La historia de Robert Brasillach, el escritor francés ejecutado por prestar su pluma a los invasores nazis
Se publica en español el ensayo clásico de Alice Kaplan sobre el la importancia del caso para la construcción de la Francia de Charles De Gaulle.
Más información: La increíble historia de los trotskistas que intentaron extender la revolución por todo el mundo
Agosto, 1944. Es una noche cálida en París. En los jardines del Instituto Alemán, sede oficiosa del colaboracionismo francés, se sirve la última cena antes de la Liberación. La ciudad lleva ocupada cuatro años y muchos de los que se pusieron al servicio del invasor han huido o huirán en las próximas horas: los más notables –Céline, entre ellos– a un castillo de Sigmaringen, Alemania, con el gobierno de Vichy, que aún boqueará unos meses antes de desaparecer.

El caso Brasillach
Alice Kaplan
Traducción de Francisco Campillo
Fórcola, 2025
424 páginas. 32,50 €
El ambiente es fúnebre. Uno de los asistentes, un intelectual menudo y locuaz, con gafas redondas y un mechón sudoroso pegado a la frente, insiste en que no se irá de la ciudad. Hasta 1943 ha sido redactor jefe de Je Suis Partout, órgano del fascismo francés, y desde allí ha arremetido contra los judíos, ha denunciado a miembros de la Resistencia y ha instado a la ejecución de comunistas. El hombre está sentado con el director del instituto, Karl Epting, y con el censor alemán, Gerhard Heller. Pronto el tiempo en el que ha "cohabitado" con los alemanes será solo, como él mismo escribirá, un "dulce recuerdo".

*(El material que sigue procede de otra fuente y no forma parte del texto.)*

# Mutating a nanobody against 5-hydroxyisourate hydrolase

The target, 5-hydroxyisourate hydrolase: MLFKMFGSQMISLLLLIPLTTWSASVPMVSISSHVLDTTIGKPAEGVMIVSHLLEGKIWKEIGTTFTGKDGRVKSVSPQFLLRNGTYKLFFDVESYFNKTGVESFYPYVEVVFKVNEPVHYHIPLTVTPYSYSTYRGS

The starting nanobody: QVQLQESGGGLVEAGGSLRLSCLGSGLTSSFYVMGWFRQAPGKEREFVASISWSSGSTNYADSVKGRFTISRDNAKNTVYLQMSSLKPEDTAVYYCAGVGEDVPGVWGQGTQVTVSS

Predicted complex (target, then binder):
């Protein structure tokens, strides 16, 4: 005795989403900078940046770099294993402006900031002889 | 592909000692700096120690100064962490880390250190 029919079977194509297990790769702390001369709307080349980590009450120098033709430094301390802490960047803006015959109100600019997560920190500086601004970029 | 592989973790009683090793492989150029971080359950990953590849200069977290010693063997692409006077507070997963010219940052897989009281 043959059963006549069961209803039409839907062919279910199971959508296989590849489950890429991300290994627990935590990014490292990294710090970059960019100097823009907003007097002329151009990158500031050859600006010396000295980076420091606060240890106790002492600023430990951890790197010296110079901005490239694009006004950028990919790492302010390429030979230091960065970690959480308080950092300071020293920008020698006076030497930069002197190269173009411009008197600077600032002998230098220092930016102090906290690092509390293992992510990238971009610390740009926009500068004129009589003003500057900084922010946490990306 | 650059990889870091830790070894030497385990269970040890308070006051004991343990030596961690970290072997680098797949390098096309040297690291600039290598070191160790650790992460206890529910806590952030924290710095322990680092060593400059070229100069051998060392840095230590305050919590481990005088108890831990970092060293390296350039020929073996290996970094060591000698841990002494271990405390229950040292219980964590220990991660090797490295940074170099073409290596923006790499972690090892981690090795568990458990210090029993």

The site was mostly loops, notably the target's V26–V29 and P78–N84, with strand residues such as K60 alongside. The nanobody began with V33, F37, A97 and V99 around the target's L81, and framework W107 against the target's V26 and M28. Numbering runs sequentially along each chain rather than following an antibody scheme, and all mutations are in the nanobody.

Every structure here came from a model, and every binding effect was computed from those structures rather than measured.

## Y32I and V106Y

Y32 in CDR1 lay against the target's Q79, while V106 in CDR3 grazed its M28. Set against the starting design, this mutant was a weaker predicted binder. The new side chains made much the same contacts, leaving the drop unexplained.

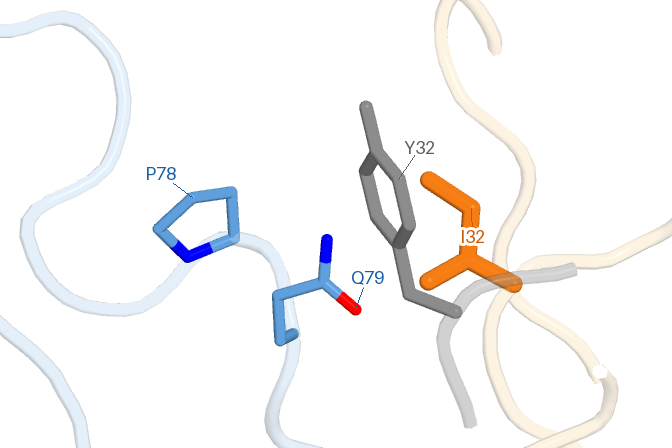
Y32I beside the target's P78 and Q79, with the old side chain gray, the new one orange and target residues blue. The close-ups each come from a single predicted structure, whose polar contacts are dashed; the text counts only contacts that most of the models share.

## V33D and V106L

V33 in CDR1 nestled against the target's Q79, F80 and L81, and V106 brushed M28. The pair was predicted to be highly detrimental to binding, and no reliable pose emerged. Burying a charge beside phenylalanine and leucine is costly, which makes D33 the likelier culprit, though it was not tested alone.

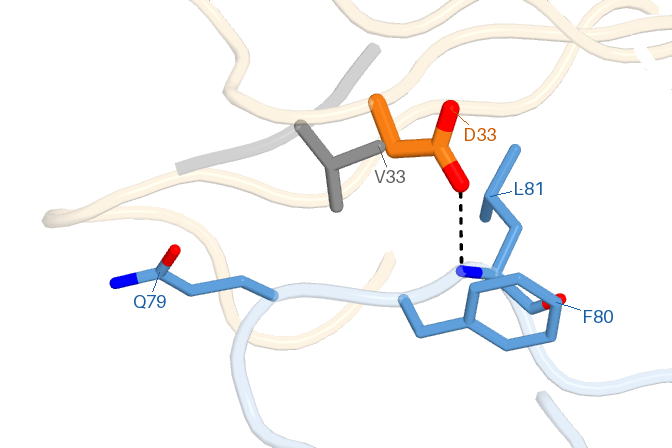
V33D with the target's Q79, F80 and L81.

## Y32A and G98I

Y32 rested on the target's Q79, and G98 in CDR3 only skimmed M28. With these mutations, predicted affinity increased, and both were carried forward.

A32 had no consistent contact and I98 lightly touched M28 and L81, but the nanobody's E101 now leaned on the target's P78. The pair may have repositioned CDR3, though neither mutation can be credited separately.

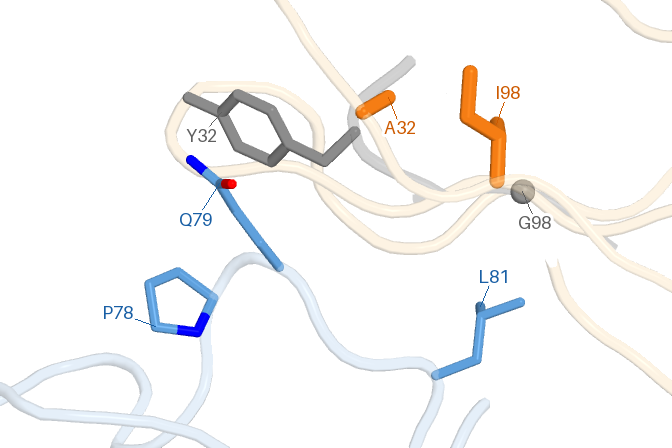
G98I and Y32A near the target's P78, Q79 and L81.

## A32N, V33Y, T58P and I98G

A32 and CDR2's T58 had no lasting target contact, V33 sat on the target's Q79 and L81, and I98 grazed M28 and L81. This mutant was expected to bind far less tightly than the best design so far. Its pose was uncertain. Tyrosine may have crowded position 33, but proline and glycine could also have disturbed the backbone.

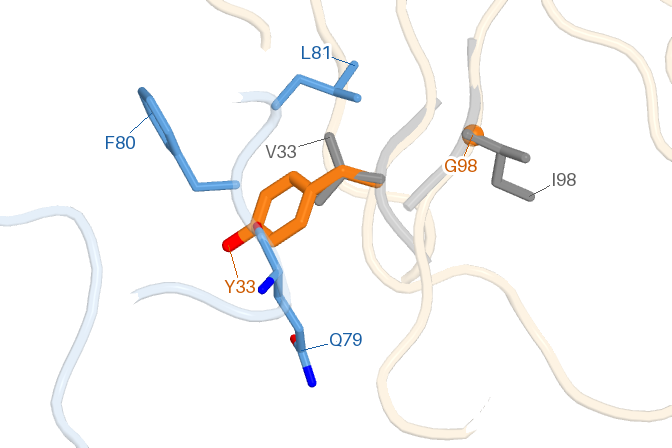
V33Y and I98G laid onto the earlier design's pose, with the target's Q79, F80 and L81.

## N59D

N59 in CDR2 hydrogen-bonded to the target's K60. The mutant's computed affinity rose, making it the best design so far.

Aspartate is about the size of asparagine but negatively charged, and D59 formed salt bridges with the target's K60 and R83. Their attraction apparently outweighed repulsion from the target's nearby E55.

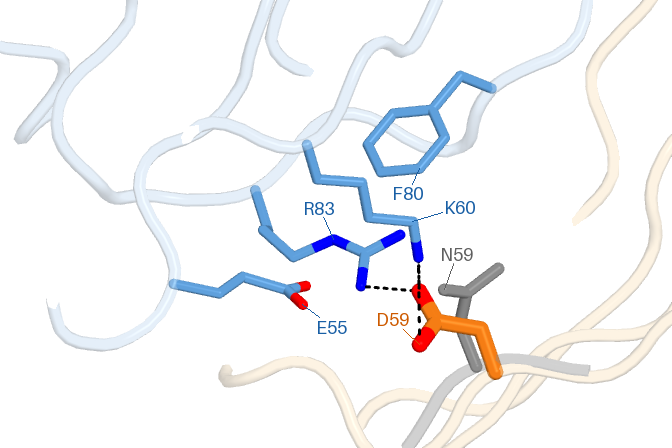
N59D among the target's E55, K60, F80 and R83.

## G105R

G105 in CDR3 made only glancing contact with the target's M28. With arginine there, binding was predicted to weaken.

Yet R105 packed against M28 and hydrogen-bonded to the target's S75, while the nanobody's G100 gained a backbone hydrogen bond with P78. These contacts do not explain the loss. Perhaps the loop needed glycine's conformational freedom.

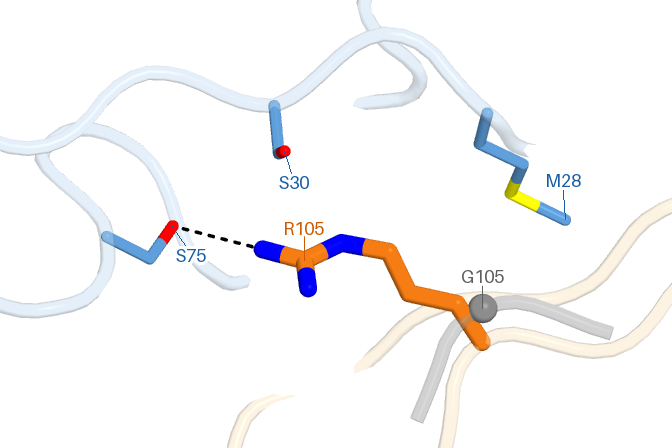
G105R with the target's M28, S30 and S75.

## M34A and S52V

El 17 de agosto, dos días antes de que estalle la insurrección popular contra los ocupantes, este hombre irá al teatro, a ver A puerta cerrada, de Sartre, y allí oirá decir a un actor: "El infierno son los otros". Al día siguiente dará los últimos retoques a una antología de poesía griega que lleva meses preparando y, horas después, poco antes de que la multitud salga a la caza del colaboracionista, se mudará a una buhardilla secreta. "Los judíos han vivido en armarios durante casi cuatro años, ¿por qué no imitarlos?", escribirá en su diario.
Un mes más tarde, al entregarse, Robert Brasillach (1909-1945) ya era uno de los colaboracionistas más buscados de París. Sus invectivas no eran peores que las de Céline o La Rochelle –por citar dos casos modélicos–, pero él iba a convertirse en el mártir de su causa. Era muy conocido. No había dudas de su entrega al invasor y, por tanto, de su traición a Francia.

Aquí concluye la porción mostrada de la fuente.